子供の頃からバラエティ番組が大好きで、何回も爆笑したり、感動したりするなかで、“人を笑顔にする、感動させる、幸せな気持ちにしてくれる仕事って、なんて素敵なんだろう“と思ったことがTV業界を選んだきっかけです。
『笑っていいとも!』(フジテレビ)のADとして5〜6年経験を積んだあと、ディレクターになったのですが、担当していたのが生放送だったこともあり、映像編集のことがほとんどわからないままディレクターになってしまったんですね。
この業界は教科書があるわけでも、先輩が手取り足取り教えてくれるわけでもありません。先輩のディレクターがオフラインしているところを何日も見て、編集の方法を学んだり、Premiere Proは何もわからないところから使いかたを覚えていったり。死に物狂いでスキルを身につけていきました。
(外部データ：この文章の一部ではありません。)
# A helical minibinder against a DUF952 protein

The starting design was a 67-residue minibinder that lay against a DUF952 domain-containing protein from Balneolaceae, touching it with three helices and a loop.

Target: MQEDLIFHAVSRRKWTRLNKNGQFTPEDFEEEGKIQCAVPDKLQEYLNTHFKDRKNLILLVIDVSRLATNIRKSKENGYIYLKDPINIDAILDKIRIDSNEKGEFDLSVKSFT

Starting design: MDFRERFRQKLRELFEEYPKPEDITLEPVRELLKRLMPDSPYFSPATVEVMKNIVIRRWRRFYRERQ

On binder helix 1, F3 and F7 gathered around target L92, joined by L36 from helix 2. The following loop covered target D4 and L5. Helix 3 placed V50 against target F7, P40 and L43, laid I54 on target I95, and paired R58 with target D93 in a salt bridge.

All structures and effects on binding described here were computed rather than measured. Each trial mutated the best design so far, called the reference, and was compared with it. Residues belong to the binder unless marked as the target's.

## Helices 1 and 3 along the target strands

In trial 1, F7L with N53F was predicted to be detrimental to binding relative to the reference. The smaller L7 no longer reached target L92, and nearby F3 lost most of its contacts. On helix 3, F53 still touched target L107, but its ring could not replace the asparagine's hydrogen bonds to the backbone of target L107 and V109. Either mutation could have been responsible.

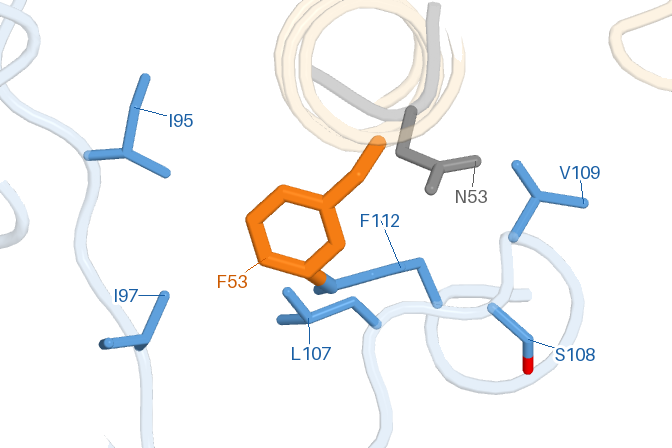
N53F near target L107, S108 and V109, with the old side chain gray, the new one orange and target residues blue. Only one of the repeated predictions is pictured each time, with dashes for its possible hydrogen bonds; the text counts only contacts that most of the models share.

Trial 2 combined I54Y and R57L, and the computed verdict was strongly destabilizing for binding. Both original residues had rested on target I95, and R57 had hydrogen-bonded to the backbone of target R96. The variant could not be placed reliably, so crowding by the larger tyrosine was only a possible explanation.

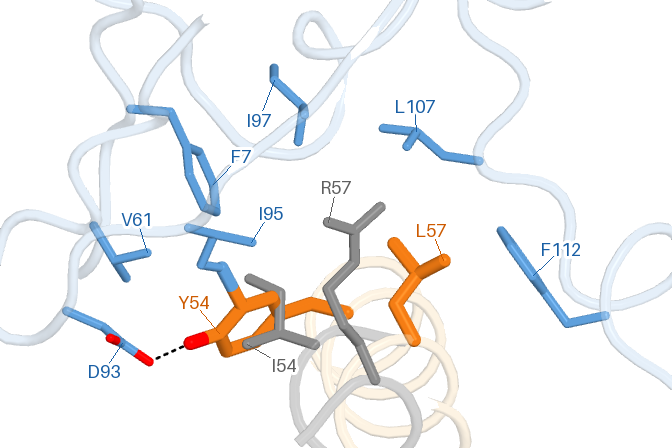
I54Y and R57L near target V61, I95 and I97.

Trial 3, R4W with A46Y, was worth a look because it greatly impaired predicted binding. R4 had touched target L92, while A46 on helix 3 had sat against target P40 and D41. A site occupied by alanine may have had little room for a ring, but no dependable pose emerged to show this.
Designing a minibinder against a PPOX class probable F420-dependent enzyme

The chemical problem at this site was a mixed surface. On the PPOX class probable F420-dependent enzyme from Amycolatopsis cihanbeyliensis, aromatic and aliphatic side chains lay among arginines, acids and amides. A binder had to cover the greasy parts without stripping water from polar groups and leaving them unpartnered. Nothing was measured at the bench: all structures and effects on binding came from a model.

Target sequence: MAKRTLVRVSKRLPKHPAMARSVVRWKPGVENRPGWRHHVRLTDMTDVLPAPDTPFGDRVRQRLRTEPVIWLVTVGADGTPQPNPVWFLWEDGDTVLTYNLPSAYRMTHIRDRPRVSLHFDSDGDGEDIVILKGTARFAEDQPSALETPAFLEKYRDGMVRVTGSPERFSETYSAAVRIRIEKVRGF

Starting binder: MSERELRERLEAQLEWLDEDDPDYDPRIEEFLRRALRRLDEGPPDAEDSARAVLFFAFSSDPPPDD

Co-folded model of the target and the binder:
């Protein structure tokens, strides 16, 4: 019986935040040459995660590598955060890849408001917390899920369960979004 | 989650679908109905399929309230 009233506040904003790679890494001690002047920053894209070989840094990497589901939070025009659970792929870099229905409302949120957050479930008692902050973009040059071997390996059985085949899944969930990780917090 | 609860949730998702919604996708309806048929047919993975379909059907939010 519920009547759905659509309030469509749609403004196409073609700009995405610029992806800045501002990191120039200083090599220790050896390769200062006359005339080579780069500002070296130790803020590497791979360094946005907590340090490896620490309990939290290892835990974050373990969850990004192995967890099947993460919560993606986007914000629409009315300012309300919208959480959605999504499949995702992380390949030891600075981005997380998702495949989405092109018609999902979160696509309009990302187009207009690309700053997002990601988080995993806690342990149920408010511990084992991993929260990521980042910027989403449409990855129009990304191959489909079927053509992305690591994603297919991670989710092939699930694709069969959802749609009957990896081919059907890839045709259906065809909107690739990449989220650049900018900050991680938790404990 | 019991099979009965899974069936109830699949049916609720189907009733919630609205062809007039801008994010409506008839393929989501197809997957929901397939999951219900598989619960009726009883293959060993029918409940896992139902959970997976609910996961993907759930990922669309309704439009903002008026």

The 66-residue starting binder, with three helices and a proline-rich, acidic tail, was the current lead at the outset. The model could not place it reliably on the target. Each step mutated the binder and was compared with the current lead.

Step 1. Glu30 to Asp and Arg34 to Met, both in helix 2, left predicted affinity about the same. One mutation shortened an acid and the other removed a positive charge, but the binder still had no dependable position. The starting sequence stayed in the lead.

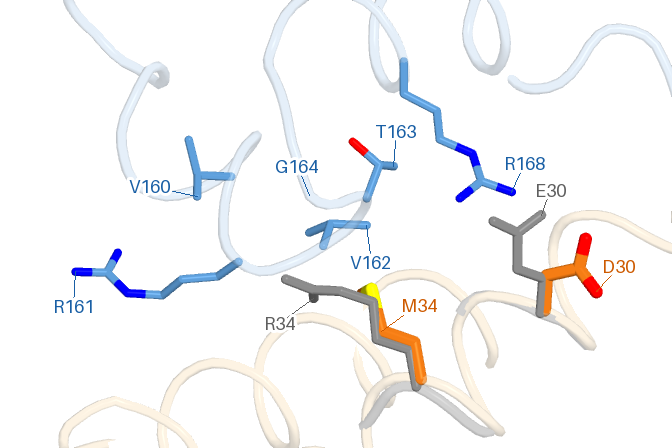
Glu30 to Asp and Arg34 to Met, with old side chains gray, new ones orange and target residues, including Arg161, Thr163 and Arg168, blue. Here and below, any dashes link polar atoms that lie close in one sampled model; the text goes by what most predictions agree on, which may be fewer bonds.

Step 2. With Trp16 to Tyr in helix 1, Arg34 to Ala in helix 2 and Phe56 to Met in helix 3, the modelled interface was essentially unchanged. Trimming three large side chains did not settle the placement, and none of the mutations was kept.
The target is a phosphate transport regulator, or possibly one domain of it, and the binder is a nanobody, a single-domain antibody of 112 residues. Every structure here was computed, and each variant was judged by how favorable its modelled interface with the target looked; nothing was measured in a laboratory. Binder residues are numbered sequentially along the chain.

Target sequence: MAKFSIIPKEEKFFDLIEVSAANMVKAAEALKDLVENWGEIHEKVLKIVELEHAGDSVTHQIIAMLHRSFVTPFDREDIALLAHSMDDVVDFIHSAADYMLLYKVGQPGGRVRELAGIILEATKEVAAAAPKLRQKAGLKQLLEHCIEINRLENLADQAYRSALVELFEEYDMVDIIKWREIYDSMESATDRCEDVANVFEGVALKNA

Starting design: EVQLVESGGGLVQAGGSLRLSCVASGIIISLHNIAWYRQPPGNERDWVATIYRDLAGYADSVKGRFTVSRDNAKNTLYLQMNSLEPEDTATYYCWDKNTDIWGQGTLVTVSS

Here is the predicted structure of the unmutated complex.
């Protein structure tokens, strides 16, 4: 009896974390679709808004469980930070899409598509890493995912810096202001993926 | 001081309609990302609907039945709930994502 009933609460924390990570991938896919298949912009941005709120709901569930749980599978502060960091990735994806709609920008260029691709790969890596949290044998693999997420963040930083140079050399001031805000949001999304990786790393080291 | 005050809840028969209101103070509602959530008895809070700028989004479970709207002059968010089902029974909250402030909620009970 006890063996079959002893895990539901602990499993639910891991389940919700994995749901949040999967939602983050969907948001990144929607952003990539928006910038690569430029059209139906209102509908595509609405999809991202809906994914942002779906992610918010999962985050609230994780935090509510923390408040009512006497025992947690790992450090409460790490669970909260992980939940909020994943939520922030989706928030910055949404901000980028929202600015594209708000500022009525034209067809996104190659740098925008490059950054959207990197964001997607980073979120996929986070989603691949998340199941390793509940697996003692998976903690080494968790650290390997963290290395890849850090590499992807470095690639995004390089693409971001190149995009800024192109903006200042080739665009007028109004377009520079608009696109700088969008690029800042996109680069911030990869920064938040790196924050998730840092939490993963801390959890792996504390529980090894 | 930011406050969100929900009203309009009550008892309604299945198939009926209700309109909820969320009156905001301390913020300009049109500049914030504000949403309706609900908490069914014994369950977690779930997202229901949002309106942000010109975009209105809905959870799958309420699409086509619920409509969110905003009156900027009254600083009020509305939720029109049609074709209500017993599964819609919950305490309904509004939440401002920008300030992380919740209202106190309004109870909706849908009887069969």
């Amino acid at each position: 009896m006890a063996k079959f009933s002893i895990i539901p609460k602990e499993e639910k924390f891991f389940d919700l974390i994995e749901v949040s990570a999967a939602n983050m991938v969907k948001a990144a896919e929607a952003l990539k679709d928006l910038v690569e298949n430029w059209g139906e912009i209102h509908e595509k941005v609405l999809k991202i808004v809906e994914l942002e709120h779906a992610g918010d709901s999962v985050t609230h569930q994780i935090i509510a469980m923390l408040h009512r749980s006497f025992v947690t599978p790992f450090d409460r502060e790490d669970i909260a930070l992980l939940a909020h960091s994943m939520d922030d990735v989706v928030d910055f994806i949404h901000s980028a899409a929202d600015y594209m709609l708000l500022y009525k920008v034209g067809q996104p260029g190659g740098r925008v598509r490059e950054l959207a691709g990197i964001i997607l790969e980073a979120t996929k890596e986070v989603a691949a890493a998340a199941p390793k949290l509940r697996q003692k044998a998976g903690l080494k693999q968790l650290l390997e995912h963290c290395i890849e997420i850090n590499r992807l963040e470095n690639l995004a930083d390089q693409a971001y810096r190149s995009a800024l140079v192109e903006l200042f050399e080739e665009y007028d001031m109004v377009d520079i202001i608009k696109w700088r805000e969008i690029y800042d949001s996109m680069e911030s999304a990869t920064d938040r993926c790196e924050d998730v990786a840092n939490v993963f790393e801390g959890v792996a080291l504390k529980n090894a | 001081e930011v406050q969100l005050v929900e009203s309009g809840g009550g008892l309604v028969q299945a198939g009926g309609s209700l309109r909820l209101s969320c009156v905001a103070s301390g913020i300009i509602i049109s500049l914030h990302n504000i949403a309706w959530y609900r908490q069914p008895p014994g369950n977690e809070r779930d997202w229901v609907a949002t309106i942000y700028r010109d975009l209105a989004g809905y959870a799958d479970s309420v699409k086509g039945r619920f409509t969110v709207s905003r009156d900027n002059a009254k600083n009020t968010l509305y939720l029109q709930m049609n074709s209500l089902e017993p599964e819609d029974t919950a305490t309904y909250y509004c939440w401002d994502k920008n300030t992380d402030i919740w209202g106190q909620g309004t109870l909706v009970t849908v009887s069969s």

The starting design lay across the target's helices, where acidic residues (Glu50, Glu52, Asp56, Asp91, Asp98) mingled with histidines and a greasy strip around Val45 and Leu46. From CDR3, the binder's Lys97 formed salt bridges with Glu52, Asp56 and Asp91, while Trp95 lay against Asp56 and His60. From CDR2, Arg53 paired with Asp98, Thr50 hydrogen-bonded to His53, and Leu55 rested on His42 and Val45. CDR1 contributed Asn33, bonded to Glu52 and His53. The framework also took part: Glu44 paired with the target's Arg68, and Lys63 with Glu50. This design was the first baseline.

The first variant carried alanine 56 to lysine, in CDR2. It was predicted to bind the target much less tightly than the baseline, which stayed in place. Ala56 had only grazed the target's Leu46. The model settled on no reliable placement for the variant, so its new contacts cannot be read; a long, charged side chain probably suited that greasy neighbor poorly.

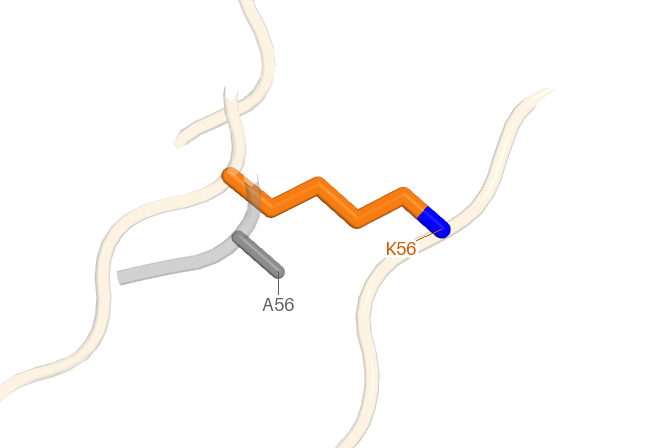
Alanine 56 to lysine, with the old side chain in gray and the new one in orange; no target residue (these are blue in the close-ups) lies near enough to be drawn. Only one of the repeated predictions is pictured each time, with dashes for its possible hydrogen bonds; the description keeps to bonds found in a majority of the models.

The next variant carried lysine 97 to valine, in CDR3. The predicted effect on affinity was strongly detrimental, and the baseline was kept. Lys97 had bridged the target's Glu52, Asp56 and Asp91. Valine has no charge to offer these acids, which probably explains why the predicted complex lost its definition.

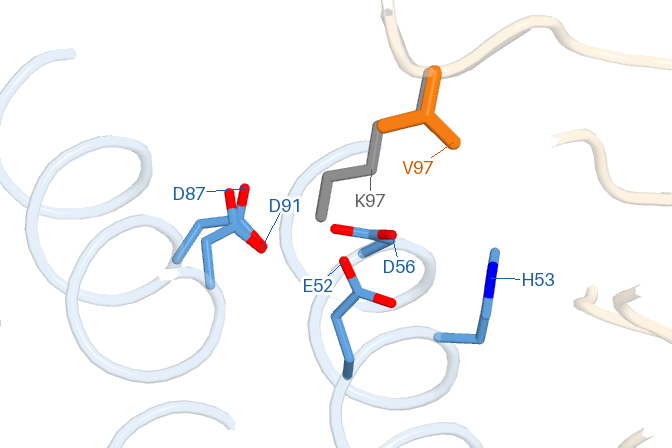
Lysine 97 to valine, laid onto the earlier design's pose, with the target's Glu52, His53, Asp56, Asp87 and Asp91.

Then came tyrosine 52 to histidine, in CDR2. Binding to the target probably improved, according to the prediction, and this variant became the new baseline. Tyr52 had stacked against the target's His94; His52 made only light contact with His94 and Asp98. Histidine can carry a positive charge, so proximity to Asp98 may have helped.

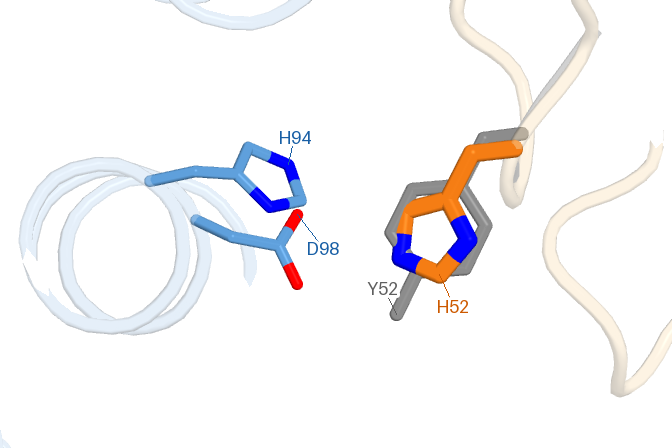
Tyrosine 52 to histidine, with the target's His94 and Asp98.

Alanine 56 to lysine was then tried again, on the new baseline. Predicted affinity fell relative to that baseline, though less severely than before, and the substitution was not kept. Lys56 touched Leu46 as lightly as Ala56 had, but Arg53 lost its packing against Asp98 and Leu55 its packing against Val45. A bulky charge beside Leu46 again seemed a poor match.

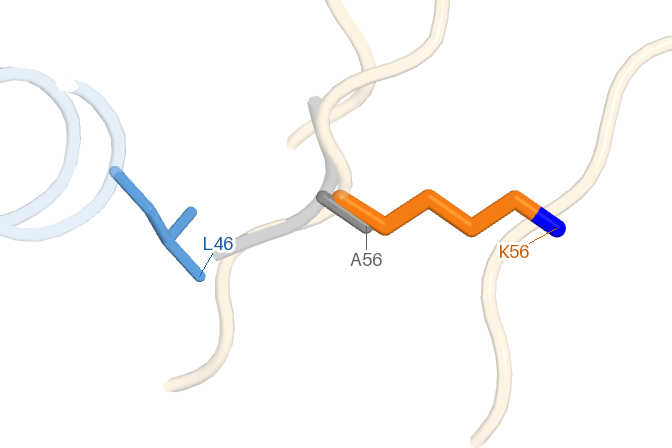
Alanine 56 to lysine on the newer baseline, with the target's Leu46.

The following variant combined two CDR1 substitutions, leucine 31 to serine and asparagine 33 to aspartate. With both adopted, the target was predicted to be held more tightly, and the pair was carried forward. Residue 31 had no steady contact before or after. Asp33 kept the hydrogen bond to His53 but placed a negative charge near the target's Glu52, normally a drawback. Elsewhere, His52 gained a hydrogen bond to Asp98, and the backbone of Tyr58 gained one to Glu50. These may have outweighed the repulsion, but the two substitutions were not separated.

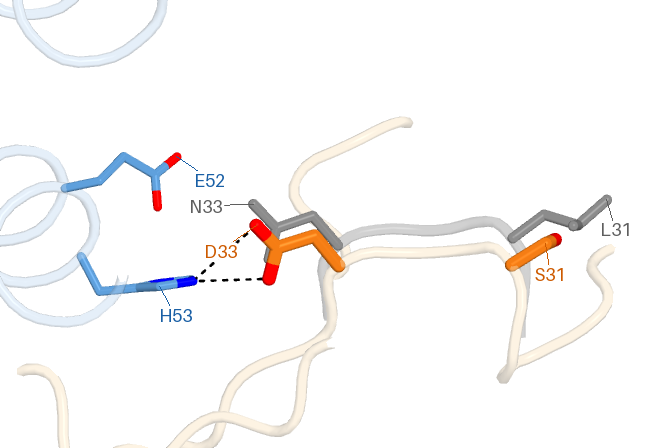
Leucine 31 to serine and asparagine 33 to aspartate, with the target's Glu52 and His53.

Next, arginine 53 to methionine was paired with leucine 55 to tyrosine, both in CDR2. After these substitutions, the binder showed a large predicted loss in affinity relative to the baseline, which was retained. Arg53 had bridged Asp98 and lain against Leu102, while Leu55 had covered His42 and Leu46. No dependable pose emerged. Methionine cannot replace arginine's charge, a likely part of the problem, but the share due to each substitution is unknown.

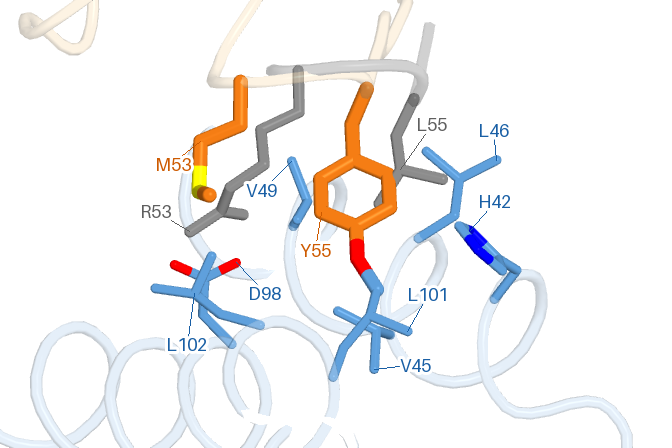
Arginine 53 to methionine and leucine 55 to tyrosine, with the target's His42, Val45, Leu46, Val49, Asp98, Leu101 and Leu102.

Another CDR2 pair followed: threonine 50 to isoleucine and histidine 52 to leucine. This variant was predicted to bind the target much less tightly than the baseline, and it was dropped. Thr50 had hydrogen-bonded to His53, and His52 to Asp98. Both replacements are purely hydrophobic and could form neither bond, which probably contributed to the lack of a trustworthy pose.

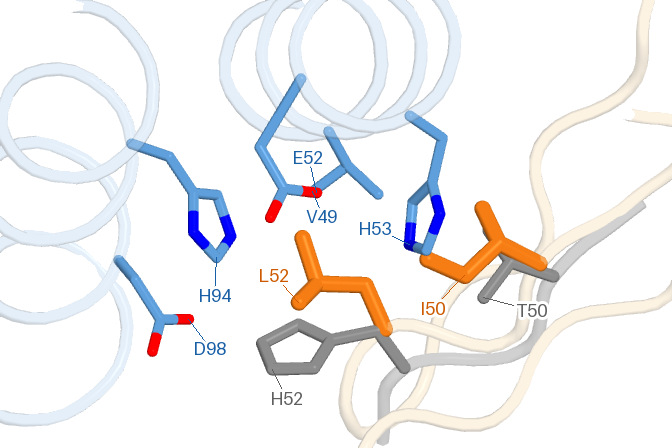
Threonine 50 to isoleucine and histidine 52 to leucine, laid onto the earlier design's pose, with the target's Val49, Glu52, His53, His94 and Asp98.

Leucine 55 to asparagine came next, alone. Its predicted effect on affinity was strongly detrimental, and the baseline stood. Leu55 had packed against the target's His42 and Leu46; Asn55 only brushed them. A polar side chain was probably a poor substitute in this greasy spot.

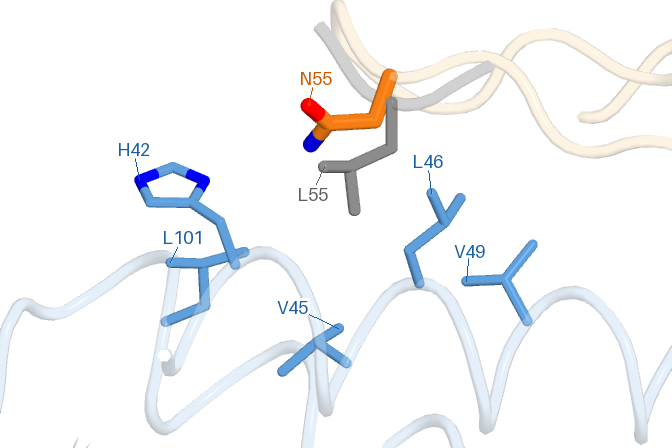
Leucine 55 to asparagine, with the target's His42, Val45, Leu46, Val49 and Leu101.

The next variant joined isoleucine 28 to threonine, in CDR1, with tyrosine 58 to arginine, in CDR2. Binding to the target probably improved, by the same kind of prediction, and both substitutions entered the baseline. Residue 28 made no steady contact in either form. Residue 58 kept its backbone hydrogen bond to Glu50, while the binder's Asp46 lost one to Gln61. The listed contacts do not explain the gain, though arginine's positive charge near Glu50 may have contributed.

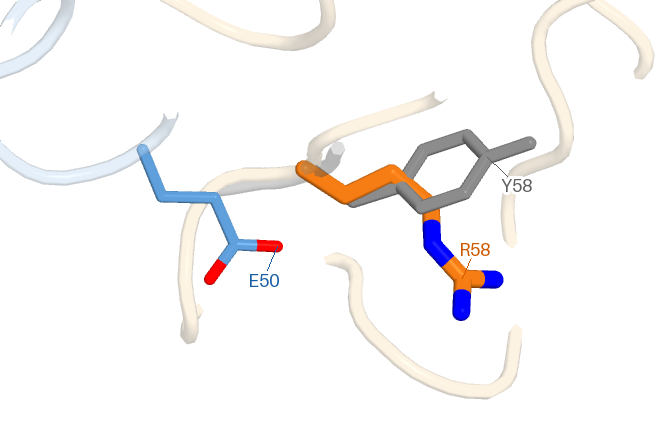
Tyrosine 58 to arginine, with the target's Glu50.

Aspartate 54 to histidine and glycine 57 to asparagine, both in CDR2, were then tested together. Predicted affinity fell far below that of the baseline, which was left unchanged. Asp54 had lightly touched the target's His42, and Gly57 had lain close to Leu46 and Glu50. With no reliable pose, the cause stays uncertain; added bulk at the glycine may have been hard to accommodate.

いまは、BSよしもと、NHK、ABEMA、YouTubeで映像制作を担当しています。なかでも『ガッツ100%テレビ』は立ち上げ当初から携わっていて、企画、構成、すべてのディレクションについて、一番力を入れている番組です」
-『ガッツ100%テレビ』の見どころは?
「タイトルの通り、ガッツ100%で企業の商品やサービスと向き合う番組です。企業案件だからと言って、企業さんのいう通りにこなす、小手先でこなすというのは一切ナシ。なんでもガムシャラに、本気でやるメンバーを集めて、全力で紹介する。どんなことに対しても本気でやる姿は、きっと視聴者にも届く。そこを大事にしている番組ですね」
「ガッツ100%テレビ 〜笑いと愛が企業を救う〜」
Premiere ProひとつでTV番組の完パケまで制作
-「ガッツ100%テレビ」の制作はどのように進められているのでしょうか。
「企画に関しては、映像を撮影・編集するディレクターのほかに、アイデアを一緒に出してくれる構成作家、放送作家が考えます。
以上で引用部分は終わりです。